= Draupadeyas =

Sons of Pandavas and Draupadi in the Hindu epic Mahabharata

Draupadeyas (द्रौपदेयाः) is a matronymic term referring to the five sons of Draupadi—Prativindhya, Sutasoma, Shrutakarma, Shatanika, and Shrutasena—who are characters in the ancient Hindu epic, the Mahabharata. Each of these sons was born to Draupadi through one of the five Pandava brothers, making them half-brothers to one another. The Draupadeyas are portrayed as valorous warriors, described as Maharathis, or great chariot-warriors. They align themselves with the Pandavas during the Kurukshetra War, where they are said to have slain numerous enemy combatants. While the text attributes to them the strength and ferocity of their fathers, the epic offers relatively limited individual characterisation for each of the brothers.
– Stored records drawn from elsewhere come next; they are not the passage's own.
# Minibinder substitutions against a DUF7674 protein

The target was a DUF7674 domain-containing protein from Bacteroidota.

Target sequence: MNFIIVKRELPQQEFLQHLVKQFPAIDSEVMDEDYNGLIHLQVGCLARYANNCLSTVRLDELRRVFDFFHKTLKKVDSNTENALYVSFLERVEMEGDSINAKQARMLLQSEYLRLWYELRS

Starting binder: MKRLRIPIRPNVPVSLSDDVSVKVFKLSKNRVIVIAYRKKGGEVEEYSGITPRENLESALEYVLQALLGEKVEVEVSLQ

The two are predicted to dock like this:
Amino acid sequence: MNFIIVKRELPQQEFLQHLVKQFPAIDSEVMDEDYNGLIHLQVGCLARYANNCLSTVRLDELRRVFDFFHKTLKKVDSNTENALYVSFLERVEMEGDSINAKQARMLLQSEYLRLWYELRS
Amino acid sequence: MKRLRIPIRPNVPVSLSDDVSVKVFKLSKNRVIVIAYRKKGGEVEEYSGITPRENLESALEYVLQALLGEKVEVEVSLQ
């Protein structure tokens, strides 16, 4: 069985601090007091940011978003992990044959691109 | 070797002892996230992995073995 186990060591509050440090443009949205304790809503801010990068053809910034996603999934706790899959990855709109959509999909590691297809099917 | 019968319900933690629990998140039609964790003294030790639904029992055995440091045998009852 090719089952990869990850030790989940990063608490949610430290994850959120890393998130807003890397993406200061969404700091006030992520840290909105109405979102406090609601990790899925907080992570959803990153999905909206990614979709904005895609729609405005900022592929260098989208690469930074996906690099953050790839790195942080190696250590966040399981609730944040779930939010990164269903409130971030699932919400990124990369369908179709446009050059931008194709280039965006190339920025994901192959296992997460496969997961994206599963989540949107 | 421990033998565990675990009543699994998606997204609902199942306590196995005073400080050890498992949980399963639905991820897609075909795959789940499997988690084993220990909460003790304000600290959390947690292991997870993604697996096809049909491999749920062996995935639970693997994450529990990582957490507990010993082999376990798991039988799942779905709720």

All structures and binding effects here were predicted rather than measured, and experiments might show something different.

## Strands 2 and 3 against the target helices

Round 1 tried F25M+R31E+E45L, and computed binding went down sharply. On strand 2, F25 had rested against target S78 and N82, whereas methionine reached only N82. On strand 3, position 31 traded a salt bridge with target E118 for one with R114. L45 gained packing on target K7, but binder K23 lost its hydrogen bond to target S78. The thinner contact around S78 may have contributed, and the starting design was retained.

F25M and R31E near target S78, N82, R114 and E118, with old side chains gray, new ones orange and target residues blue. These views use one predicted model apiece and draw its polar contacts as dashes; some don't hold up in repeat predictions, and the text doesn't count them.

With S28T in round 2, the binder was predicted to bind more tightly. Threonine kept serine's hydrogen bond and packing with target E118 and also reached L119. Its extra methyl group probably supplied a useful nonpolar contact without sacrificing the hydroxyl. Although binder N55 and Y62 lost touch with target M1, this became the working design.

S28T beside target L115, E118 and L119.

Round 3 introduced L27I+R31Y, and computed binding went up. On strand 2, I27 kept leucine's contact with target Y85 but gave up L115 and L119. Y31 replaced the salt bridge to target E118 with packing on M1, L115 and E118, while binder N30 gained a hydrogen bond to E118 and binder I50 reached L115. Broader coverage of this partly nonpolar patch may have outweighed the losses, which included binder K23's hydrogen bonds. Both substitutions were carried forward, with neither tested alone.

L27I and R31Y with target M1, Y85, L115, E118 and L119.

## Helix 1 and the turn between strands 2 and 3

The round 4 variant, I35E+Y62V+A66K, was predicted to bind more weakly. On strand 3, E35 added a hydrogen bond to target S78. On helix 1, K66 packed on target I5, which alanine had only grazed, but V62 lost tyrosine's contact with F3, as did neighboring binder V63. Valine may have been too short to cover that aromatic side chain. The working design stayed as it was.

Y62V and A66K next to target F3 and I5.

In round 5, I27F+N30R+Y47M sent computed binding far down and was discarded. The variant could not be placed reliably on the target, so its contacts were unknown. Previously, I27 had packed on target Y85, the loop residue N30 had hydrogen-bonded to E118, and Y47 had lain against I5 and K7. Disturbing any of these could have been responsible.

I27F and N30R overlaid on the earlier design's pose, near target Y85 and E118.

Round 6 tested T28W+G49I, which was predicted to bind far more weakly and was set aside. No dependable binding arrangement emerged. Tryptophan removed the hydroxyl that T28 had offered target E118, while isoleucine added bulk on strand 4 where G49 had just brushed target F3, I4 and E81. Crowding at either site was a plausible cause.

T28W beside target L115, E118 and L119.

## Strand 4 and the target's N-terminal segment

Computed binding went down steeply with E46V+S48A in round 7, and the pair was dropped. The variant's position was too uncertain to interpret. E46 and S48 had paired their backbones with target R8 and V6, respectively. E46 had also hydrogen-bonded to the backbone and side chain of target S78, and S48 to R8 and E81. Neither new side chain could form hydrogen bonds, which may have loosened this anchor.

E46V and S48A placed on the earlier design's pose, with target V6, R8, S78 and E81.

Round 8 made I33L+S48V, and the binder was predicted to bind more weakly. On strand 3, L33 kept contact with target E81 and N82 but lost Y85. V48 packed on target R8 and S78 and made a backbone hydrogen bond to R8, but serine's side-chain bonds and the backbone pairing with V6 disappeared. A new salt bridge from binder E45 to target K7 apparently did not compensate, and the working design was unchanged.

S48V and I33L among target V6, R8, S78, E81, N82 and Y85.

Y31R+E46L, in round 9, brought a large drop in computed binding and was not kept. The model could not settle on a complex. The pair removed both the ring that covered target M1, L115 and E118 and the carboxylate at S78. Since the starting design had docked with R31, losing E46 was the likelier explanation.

Nonetheless, they are depicted as formidable figures on the battlefield, with only a select few warriors from the Kaurava side shown as capable of overcoming them.

==Prativindhya==
Prativindhya (प्रतिविन्ध्य, lit. shining like the sun towards the Vindhyas) or Shrutavindhya (श्रुतविन्ध्य, lit. related to the Buddhi) was son of Yudhishthira and Draupadi and was the eldest of the Draupadeyas. He was described to be a skilled fighter, known to face troops like "the thunder-wielding Shakra (Indra)". In the Kurukshetra War, Prativindhya fought Shakuni. On the 9th day, Prativindhya struck Alambusha unconscious. He also rescued his father Yudhishtira from Drona showing his courage.

On 12th day, he repelled Drona who was trying to capture Yudhishthira alive.
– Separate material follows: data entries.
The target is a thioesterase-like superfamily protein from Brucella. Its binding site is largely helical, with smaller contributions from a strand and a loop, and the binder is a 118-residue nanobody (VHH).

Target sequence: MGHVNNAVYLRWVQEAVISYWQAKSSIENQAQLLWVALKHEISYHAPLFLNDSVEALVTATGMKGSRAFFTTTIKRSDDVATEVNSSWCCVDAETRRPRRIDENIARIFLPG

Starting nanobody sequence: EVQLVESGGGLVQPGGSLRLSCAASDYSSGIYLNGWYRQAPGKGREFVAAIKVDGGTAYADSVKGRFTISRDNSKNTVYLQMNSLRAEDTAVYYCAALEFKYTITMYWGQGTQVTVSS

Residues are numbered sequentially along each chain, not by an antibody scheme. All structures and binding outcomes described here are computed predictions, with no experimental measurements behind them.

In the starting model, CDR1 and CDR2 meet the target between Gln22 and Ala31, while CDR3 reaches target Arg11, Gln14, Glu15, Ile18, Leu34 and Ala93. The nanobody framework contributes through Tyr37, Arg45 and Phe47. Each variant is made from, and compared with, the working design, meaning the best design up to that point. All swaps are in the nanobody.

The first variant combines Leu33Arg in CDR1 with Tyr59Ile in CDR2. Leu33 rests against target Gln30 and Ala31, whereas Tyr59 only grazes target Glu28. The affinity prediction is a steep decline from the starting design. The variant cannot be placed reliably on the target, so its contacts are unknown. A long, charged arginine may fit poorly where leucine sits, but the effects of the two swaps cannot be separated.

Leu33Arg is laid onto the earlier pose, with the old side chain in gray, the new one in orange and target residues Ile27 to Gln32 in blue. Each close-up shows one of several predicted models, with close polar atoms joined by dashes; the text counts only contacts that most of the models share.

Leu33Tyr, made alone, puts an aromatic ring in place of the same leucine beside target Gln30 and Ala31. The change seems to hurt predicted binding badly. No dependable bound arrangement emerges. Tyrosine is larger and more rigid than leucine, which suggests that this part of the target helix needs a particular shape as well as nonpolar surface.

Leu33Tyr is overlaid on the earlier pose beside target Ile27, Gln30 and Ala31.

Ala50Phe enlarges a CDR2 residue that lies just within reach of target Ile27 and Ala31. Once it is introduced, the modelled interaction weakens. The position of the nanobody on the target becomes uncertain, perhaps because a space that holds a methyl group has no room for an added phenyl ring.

On 14th day, he killed Dushasana's son Durmasena, who had killed Abhimanyu and took revenge. On the 14th night, he fought some of the Kauravas along with Sutasoma. On the 15th day, he stopped Ashwatthama's advance by holding him off long enough but ultimately had to retreat from the battle after being overpowered by Ashwatthama. He killed Chitra, the king of Abhisara, on the 16th day.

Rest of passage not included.